__Data to process__:

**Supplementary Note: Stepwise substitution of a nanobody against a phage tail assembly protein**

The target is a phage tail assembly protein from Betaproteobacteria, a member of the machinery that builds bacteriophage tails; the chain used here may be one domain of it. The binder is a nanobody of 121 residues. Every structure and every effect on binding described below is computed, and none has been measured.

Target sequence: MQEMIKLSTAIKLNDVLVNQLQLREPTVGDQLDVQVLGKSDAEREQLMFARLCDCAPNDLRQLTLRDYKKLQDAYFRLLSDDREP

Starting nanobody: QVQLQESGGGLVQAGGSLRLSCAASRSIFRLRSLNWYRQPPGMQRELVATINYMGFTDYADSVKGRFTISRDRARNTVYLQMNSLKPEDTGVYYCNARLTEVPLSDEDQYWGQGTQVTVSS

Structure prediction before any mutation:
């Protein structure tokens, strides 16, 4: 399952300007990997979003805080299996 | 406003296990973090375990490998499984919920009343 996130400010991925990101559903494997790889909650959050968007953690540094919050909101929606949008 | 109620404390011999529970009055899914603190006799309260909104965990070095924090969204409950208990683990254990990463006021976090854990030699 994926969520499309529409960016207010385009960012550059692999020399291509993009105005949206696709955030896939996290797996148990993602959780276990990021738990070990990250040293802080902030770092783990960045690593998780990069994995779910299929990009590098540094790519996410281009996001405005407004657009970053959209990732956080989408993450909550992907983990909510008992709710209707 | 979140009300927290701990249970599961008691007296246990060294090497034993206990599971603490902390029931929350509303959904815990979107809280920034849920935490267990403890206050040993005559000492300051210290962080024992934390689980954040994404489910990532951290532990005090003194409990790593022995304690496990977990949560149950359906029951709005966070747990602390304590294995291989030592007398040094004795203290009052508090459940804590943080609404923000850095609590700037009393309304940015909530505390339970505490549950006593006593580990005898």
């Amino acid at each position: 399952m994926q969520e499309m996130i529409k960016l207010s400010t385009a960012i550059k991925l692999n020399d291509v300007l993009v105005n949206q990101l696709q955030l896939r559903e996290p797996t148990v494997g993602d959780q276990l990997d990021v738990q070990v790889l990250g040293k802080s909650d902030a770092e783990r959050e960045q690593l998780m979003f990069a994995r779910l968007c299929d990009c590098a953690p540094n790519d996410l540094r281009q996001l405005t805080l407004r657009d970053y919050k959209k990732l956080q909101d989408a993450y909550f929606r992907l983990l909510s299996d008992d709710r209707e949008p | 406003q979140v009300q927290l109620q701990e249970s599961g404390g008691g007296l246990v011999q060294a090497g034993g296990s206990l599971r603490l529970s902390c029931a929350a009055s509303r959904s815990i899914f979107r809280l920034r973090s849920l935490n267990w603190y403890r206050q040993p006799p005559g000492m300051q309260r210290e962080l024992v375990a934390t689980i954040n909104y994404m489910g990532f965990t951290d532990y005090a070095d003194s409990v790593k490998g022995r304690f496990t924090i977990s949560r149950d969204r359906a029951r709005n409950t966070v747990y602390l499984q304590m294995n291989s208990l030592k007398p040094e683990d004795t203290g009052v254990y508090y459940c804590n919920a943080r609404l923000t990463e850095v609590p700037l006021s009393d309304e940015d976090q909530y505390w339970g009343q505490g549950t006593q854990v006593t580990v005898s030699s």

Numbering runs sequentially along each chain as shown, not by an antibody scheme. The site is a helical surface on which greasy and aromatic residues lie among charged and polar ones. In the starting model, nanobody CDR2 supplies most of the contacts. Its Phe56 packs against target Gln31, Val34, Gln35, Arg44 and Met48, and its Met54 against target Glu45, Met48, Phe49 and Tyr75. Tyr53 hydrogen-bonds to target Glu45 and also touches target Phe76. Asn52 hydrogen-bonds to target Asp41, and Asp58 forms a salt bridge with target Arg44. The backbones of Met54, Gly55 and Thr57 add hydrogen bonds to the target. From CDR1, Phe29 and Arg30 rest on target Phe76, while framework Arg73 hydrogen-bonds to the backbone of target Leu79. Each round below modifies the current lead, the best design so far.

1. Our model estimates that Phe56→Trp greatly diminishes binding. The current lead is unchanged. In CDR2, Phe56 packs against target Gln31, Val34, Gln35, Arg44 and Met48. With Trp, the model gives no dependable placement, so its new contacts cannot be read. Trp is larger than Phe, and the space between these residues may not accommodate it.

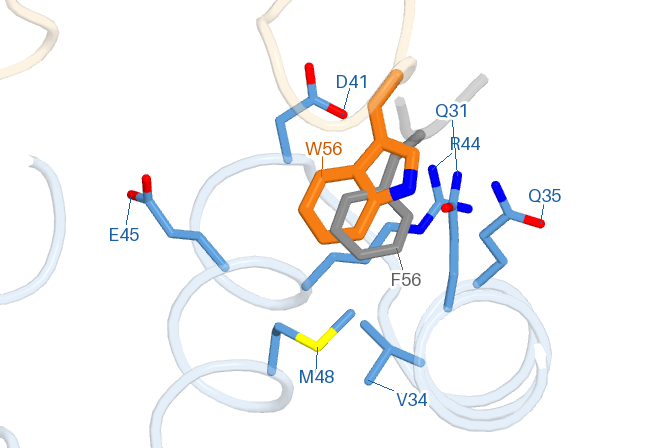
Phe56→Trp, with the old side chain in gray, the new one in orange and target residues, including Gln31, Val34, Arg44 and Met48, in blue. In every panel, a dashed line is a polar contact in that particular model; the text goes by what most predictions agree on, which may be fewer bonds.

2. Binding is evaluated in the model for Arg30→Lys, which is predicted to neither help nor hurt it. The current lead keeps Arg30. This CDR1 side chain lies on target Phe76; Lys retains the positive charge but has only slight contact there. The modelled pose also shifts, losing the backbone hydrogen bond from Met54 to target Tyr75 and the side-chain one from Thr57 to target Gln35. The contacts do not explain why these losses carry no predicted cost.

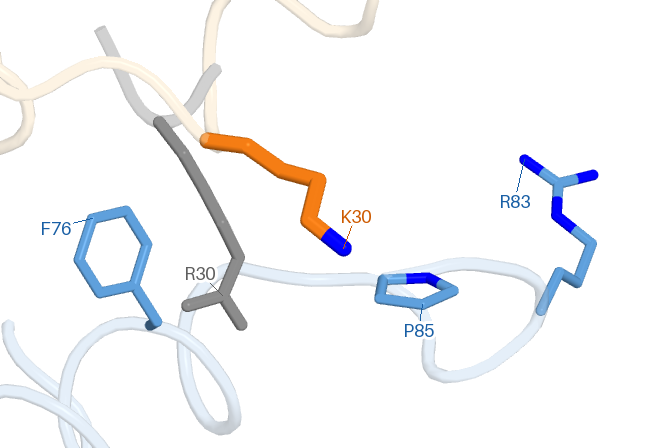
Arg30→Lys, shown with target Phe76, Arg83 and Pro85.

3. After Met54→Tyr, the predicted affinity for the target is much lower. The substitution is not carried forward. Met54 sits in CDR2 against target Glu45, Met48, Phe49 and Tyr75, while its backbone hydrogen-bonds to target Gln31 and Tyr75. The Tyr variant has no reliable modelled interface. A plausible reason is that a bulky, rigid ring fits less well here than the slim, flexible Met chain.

__To do__: Search the listing above for lines containing "which", and copy them.

__Answer space__:
Numbering runs sequentially along each chain as shown, not by an antibody scheme. The site is a helical surface on which greasy and aromatic residues lie among charged and polar ones. In the starting model, nanobody CDR2 supplies most of the contacts. Its Phe56 packs against target Gln31, Val34, Gln35, Arg44 and Met48, and its Met54 against target Glu45, Met48, Phe49 and Tyr75. Tyr53 hydrogen-bonds to target Glu45 and also touches target Phe76. Asn52 hydrogen-bonds to target Asp41, and Asp58 forms a salt bridge with target Arg44. The backbones of Met54, Gly55 and Thr57 add hydrogen bonds to the target. From CDR1, Phe29 and Arg30 rest on target Phe76, while framework Arg73 hydrogen-bonds to the backbone of target Leu79. Each round below modifies the current lead, the best design so far.
Phe56→Trp, with the old side chain in gray, the new one in orange and target residues, including Gln31, Val34, Arg44 and Met48, in blue. In every panel, a dashed line is a polar contact in that particular model; the text goes by what most predictions agree on, which may be fewer bonds.
2. Binding is evaluated in the model for Arg30→Lys, which is predicted to neither help nor hurt it. The current lead keeps Arg30. This CDR1 side chain lies on target Phe76; Lys retains the positive charge but has only slight contact there. The modelled pose also shifts, losing the backbone hydrogen bond from Met54 to target Tyr75 and the side-chain one from Thr57 to target Gln35. The contacts do not explain why these losses carry no predicted cost.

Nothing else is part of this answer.